Но вот из-за стопок постельного белья на свет извлекается желтый полотняный мешочек, зашитый красными нитками. «Я умирать собралась. Вот, готовлюсь: складываю то, что может понадобиться, -будничным тоном объясняет Юлия Степановна. — Дед-то мой покрепче будет».
В мешочке пряди женских волос: темные, густо перемежаемые сединой. И несколько старых, но хорошо сохранившихся фотоснимков. В том числе, очень маленькая карточка, на которой мать Юлии Степановны — это единственное сохранившееся изображение. И карточка побольше: светлая лицом молодая девушка в окружении лесной зелени. «Знаете, я ведь даже не помню, сколько мне было, когда меня первый раз фотографировали, — печально вздыхает женщина. — Тогда фотографов в деревне не было… Но точно меньше двадцати лет.

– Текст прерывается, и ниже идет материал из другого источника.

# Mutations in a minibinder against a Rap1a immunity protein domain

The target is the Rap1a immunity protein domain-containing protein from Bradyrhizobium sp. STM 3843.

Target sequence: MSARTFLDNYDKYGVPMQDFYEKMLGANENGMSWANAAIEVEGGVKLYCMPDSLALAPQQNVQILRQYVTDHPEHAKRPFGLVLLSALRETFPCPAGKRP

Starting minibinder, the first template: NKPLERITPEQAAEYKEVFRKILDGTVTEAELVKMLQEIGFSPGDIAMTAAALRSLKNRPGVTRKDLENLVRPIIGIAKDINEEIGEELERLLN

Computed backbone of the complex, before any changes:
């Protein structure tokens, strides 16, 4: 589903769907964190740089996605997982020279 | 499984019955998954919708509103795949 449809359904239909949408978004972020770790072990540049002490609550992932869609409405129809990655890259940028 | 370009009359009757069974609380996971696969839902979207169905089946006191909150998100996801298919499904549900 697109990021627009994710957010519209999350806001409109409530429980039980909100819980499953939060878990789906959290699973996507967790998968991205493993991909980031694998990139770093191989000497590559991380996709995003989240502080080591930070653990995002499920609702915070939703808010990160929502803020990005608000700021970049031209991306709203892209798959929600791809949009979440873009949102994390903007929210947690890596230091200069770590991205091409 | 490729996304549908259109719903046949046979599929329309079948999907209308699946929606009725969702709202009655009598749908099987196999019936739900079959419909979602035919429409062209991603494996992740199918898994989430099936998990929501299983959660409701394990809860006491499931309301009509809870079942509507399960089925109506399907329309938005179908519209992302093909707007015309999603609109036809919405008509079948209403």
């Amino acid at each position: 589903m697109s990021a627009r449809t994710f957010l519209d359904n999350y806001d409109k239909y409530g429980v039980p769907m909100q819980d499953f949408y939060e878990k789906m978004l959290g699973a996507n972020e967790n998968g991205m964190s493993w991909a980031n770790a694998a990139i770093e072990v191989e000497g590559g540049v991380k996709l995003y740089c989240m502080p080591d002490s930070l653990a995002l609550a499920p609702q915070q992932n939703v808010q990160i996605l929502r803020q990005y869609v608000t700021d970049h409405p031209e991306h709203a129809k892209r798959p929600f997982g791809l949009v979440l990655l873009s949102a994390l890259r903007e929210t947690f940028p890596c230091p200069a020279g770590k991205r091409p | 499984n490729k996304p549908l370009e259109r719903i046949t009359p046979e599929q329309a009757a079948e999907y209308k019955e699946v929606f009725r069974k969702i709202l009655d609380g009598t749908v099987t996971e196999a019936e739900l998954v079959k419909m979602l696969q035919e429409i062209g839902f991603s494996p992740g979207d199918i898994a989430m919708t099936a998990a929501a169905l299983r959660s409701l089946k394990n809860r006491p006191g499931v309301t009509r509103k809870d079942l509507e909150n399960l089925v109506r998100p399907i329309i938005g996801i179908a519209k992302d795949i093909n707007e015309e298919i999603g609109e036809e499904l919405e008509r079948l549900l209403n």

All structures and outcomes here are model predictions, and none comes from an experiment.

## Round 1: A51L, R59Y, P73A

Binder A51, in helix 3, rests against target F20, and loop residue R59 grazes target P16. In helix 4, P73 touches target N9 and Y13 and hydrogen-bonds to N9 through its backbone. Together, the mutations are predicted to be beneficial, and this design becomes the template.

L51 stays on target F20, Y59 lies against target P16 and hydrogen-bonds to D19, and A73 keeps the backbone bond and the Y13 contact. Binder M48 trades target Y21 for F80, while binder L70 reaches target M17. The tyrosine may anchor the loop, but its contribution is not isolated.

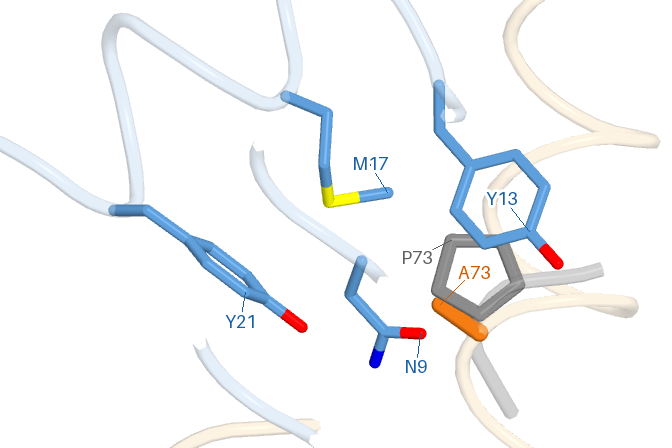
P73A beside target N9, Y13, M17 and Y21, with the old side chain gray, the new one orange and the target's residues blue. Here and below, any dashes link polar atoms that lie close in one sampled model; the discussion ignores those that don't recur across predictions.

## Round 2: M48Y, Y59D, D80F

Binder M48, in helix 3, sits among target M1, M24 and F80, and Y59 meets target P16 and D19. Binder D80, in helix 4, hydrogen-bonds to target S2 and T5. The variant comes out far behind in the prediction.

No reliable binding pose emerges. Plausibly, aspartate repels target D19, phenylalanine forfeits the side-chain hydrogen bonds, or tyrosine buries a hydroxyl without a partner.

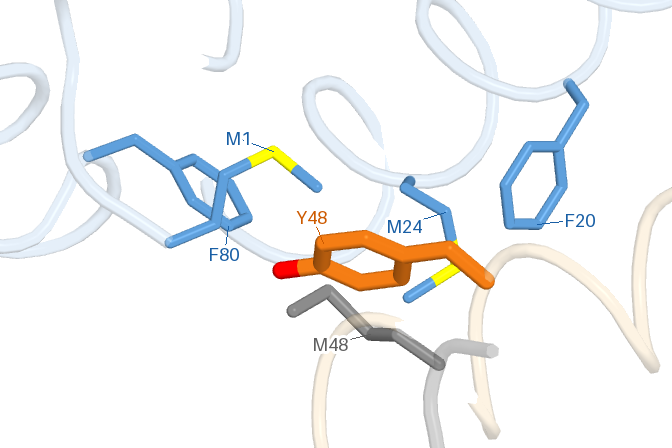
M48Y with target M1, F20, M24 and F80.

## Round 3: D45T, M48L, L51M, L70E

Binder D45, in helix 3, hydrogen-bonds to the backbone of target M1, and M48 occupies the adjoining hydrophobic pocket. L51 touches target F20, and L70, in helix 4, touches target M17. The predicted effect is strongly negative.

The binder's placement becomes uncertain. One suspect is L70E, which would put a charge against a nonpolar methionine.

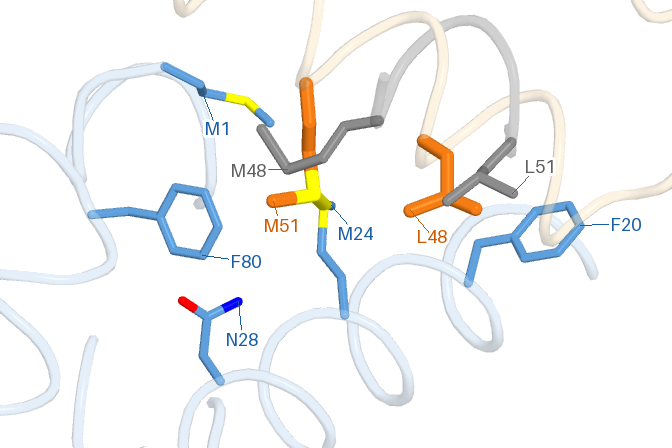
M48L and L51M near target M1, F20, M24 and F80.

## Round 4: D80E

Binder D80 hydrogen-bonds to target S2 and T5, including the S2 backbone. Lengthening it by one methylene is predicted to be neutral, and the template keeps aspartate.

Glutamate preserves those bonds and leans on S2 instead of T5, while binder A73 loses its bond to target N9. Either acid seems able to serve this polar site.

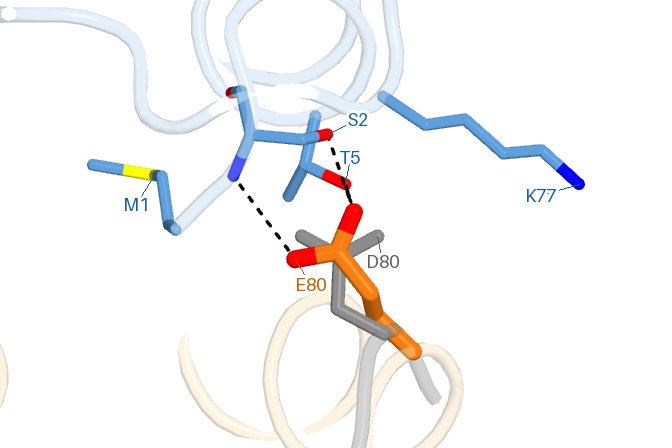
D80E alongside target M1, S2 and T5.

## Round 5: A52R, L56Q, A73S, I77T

Я жила в Кировской области.»
Воспоминания участницы трудового фронта Юлии Гребенкиной
… Я жила в деревне Дымово Богородского района Кировской области. Говорят, теперь той деревни нет. Только березы листьями колышут. И в окрестностях не пашут, не сеют. А чем тогда живут? Не знаю.
Мои родители не воевали. Отца посадили в 37-м году. Мама рассказывала, он был председателем колхоза и, якобы, украл деньги. Она очень по нему скучала, плакала. Я же помню его смутно — маленькая была, лет пять. Вроде, играл на гармошке. Приносил мне гостинец — длинную такую конфетку. Любил, наверное. Я у него одна единственная дочка была, все остальные сыновья. Дочки у мамы не жили: год-два она понянчится и все — умирают. Много их: Саня, Маня, Зина, Нина. Наверное, это из-за того, что врачей не было. У мамы судьба вообще тяжело сложилась. Она сильно болела по-женски, страдала от паховой грыжи… После ареста отца ей с нами стало тяжело: во-первых, из-за здоровья, во-вторых, из-за возраста. Она была пожилая, хоть я и не знаю, сколько ей было лет. Никогда в нашем доме не праздновали ее день рождения. В-третьих, самый старший брат Иван Степанович начал показывать характер: выпивал и под горячую руку мог что-нибудь испортить. Например, один раз он мне юбку порвал. Но не бил.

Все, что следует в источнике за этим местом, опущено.